Studio album by Jarvis Cocker
- Released: 19 May 2009
- Genre: Britpop; indie pop;
- Length: 49:17
- Label: Rough Trade
- Producer: Steve Albini

Jarvis Cocker chronology
| Jarvis (2006) | Further Complications (2009) | Room 29 (2017) |

= Further Complications =

Further Complications (stylised as "Further complications.") is the second solo album by British musician Jarvis Cocker, released in the UK on 19 May 2009.

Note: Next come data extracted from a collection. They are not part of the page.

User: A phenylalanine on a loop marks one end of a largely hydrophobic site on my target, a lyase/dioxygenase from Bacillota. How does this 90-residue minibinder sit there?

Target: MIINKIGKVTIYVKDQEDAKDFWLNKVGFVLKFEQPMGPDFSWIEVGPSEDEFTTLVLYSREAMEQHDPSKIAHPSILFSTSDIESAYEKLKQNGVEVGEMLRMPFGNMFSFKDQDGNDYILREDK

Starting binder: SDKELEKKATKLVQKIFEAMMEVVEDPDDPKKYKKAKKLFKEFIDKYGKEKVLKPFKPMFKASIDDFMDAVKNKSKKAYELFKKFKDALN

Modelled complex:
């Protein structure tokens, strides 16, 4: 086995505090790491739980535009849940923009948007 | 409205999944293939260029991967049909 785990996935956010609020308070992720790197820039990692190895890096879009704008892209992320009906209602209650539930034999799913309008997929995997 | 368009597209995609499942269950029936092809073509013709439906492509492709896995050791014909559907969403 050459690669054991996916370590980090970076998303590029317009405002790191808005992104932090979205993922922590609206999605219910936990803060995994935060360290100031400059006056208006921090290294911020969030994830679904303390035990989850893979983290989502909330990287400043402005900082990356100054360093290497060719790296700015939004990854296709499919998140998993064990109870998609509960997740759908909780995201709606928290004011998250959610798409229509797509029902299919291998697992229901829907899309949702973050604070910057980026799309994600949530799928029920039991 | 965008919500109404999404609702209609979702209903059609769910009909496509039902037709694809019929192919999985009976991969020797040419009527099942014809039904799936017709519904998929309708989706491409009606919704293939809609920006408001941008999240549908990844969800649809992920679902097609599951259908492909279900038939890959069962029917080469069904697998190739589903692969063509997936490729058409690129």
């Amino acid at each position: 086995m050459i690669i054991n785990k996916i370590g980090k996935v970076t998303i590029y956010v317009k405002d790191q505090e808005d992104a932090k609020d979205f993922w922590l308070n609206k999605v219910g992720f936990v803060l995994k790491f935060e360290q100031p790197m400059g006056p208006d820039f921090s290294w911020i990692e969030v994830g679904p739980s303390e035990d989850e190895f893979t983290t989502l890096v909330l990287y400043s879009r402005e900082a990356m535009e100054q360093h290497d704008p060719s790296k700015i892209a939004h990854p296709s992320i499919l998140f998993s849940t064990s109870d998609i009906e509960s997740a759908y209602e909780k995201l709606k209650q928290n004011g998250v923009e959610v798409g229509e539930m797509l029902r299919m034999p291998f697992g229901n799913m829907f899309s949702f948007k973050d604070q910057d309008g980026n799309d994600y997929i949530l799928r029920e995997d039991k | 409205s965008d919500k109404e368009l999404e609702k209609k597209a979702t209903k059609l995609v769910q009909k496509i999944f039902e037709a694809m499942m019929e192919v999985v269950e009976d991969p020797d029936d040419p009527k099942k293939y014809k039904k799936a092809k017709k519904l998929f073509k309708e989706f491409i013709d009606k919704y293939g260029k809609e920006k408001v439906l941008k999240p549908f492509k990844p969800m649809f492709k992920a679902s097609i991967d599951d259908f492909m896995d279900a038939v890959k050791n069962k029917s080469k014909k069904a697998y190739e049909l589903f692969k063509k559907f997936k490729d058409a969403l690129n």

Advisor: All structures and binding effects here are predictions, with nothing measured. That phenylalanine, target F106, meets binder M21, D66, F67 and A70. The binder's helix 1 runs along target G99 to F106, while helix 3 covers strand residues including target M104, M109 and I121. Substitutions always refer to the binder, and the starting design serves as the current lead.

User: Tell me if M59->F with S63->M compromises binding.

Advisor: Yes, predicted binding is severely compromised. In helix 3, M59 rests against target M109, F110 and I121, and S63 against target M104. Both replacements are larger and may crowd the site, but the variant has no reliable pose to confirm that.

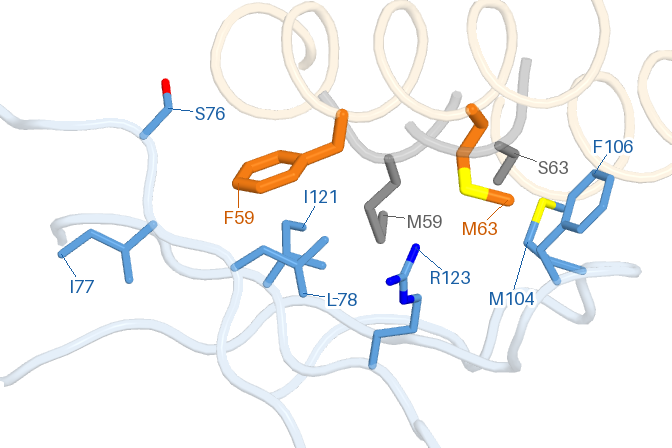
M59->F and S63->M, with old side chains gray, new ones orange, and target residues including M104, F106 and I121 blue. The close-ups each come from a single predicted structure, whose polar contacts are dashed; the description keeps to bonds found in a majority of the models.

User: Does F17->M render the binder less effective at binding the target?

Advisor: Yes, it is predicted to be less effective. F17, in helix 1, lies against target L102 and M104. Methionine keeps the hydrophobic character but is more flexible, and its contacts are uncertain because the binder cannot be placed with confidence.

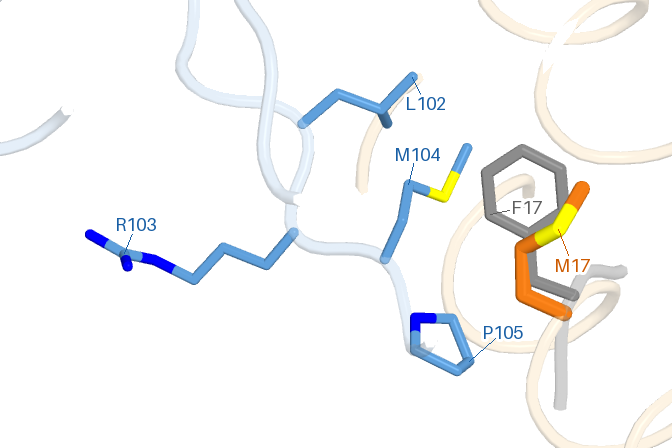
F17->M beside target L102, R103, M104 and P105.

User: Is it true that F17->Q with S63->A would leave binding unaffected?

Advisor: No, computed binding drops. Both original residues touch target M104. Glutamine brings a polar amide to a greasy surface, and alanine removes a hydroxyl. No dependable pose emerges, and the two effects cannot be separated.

==Background and production==
In July 2008, Cocker met Steve Albini in Chicago at the Pitchfork Music Festival. Together they tested some songs, liked the sound, and agreed to record an album together. Chicago performer Daniel Knox sings backing vocals on "Angela" and "Hold Still". The album has a heavier sound than debut Jarvis, something that Cocker attributes to realising his band "could rock", which led to him choosing to write with them. He told BBC 6 Music: "What I've tried to do with the new stuff, rather than me just sit there and wait for inspiration to come at some point – which takes ages – instead we've written stuff together. And it's a bit louder."

==Promotion==
On the day of the album's release, Cocker spent two hours working in HMV in London, selling and signing copies over the counter and giving customers his own personal advice and recommendations on their purchases.

==Critical reception==

The album attracted a positive response from critics, with AllMusic saying "the songs here pulsate with perversion, a middle-aged man making damn sure he's going to get with a tight 23-year-old body yet again," and declared it "impossible not to happily wallow in the flood of filth unleashed by Further Complications", whilst NME praised the album's "heavy-but-breathable fuzz-guitars and a granite-hard rock aesthetic, but with bluster bolted outside the studio door" and called the result "an absolute pleasure."

The Guardian highlighted other attributes, saying that "Further Complications is best when the music quietens, allowing the singer's glorious one-liners to be savoured", and Entertainment Weekly picked out Homewrecker! and "Further Complications" claiming that they "will come as a definite surprise to longtime Cocker watchers, though not necessarily a bad one", whilst deciding that Cocker's "droll wordplay" is "still the dominating factor" on such tracks as "I Never Said I Was Deep" and "Fuckingsong".

Professional ratings
Aggregate scores
| Source | Rating |
| AnyDecentMusic? | 6.3/10 |
| Metacritic | 74/100 |
Review scores
| Source | Rating |
| AllMusic |  |
| Entertainment Weekly | B+ |
| The Guardian |  |
| NME | 8/10 |
| The Observer |  |
| Pitchfork | 6.5/10 |
| PopMatters | 8/10 |
| Rolling Stone |  |
| Spin |  |
| Uncut |  |

==Track listing==
The added quotation marks around "Further Complications." are purposefully there, as featured on the album's sleeve.

| No. | Title | Length |
|---|---|---|
| 1. | ""Further Complications."" | 3:16 |
| 2. | "Angela" | 2:56 |
| 3. | "Pilchard" | 4:01 |
| 4. | "Leftovers" | 6:06 |
| 5. | "I Never Said I Was Deep" | 4:43 |
| 6. | "Homewrecker!" | 3:18 |
| 7. | "Hold Still" | 3:36 |
| 8. | "Fuckingsong" | 3:00 |
| 9. | "Caucasian Blues" | 3:08 |
| 10. | "Slush" | 6:28 |
| 11. | "You're in My Eyes (Discosong)" | 8:45 |
| Total length: |  | 49:17 |

Japanese edition bonus tracks
| No. | Title | Length |
|---|---|---|
| 12. | "Apparently" | 3:36 |
| 13. | "I Found Myself Looking for God" (B-side to "Angela" single) | 4:52 |
| Total length: |  | 57:45 |

==Personnel==
- Jarvis Cocker – vocals, guitar (tracks 3, 10), synthesiser (tracks 6, 8, 11), fire bell (track 4), bass guitar (track 6), electric mandolin (track 9)
- Steve Mackey – bass guitar
- Ross Orton – drums, timpani
- Simon Stafford – keyboards, backing vocals, guitar, synthesiser
- Tim McCall – guitar
- Martin Craft – guitar, Vox Continental, piano
- Steve Mackay – saxophone (track 6)

==Chart positions==

| Chart (2009) | Peak position |
|---|---|
| UK Albums Chart | 19 |
| US Billboard 200 | 155 |

In 2009. It was awarded a silver certification from the Independent Music Companies Association which indicated sales of at least 30,000 copies throughout Europe.